RECORDS FOR THE EXERCISE =
****
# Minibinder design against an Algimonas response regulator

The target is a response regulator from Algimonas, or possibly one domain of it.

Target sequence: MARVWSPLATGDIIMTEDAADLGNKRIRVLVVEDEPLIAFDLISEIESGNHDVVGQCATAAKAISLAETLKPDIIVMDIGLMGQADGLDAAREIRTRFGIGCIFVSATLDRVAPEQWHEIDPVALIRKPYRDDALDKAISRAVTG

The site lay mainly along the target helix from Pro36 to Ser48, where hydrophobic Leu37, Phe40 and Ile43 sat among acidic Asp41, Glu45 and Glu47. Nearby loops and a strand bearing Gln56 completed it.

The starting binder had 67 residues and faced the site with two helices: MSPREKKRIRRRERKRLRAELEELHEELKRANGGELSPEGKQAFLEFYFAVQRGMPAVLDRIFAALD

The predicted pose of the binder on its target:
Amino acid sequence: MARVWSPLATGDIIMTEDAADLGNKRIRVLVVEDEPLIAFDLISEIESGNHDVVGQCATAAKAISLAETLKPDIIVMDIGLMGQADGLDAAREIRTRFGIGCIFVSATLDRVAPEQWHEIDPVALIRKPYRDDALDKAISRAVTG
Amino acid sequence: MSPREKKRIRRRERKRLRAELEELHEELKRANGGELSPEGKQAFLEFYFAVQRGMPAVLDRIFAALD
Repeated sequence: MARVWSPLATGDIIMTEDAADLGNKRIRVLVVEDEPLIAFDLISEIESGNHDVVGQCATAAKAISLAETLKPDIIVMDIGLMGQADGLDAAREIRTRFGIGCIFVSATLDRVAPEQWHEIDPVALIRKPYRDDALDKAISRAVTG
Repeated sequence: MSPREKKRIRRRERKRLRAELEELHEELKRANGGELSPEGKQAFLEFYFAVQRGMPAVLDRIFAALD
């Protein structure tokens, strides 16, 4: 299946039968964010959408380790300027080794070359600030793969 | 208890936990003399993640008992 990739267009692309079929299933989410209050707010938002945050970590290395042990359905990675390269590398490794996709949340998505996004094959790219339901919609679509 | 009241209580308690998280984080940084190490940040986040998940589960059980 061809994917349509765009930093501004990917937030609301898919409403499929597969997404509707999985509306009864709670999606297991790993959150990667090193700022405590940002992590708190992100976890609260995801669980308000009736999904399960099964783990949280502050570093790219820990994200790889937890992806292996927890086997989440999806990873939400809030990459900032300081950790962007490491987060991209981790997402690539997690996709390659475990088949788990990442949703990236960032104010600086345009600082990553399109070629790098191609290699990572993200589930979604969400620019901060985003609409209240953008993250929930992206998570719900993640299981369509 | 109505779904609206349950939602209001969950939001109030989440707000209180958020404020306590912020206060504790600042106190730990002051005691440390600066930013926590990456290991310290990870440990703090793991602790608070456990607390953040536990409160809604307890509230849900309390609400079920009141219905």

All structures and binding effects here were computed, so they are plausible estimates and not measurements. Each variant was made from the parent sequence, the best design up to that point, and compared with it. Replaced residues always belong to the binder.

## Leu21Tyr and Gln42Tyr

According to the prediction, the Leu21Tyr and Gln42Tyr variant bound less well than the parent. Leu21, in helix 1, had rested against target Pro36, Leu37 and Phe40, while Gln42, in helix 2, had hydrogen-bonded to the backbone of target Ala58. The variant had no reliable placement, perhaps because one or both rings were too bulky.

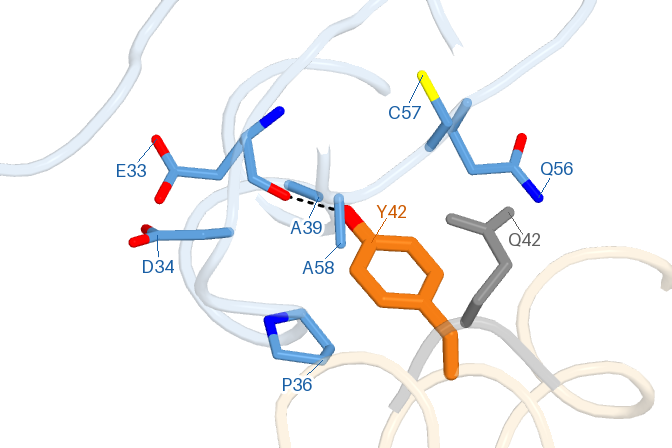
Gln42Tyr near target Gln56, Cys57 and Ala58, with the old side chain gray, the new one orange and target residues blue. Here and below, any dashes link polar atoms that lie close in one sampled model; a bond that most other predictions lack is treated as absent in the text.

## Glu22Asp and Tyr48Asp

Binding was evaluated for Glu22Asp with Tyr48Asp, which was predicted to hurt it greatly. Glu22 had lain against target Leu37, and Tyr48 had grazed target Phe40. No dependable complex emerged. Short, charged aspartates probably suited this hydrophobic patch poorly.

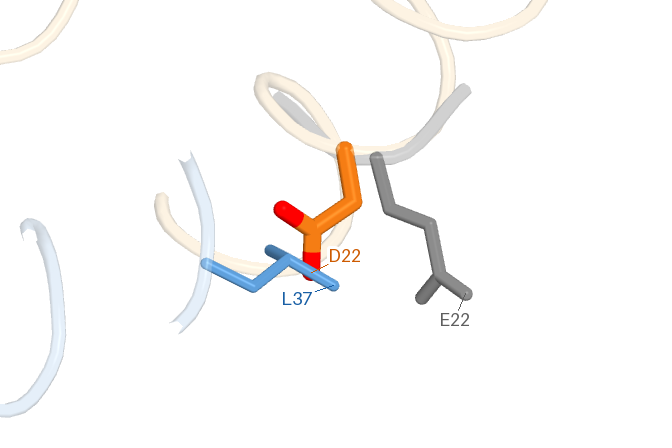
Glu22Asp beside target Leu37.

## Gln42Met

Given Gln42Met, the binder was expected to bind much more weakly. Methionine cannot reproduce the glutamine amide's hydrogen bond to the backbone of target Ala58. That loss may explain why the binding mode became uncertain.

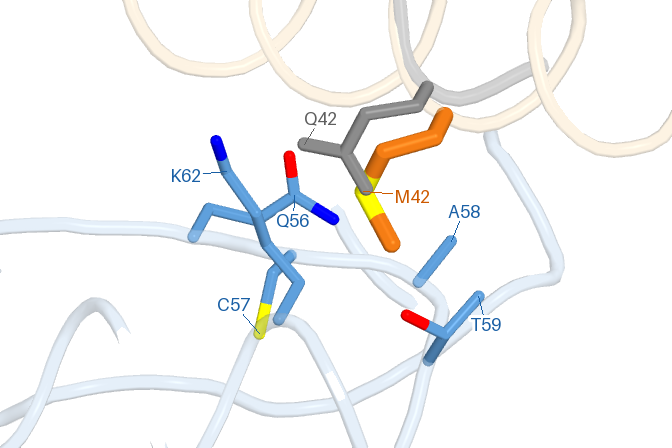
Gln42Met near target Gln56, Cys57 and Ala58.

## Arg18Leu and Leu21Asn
****
This task calls for restating, word for word, each line from the line holding "## Leu21Tyr and Gln42Tyr" through the end of the material, pictures left out.

OUTPUT FOR THIS EXERCISE =
## Leu21Tyr and Gln42Tyr

According to the prediction, the Leu21Tyr and Gln42Tyr variant bound less well than the parent. Leu21, in helix 1, had rested against target Pro36, Leu37 and Phe40, while Gln42, in helix 2, had hydrogen-bonded to the backbone of target Ala58. The variant had no reliable placement, perhaps because one or both rings were too bulky.

Gln42Tyr near target Gln56, Cys57 and Ala58, with the old side chain gray, the new one orange and target residues blue. Here and below, any dashes link polar atoms that lie close in one sampled model; a bond that most other predictions lack is treated as absent in the text.

## Glu22Asp and Tyr48Asp

Binding was evaluated for Glu22Asp with Tyr48Asp, which was predicted to hurt it greatly. Glu22 had lain against target Leu37, and Tyr48 had grazed target Phe40. No dependable complex emerged. Short, charged aspartates probably suited this hydrophobic patch poorly.

Glu22Asp beside target Leu37.

## Gln42Met

Given Gln42Met, the binder was expected to bind much more weakly. Methionine cannot reproduce the glutamine amide's hydrogen bond to the backbone of target Ala58. That loss may explain why the binding mode became uncertain.

Gln42Met near target Gln56, Cys57 and Ala58.

## Arg18Leu and Leu21Asn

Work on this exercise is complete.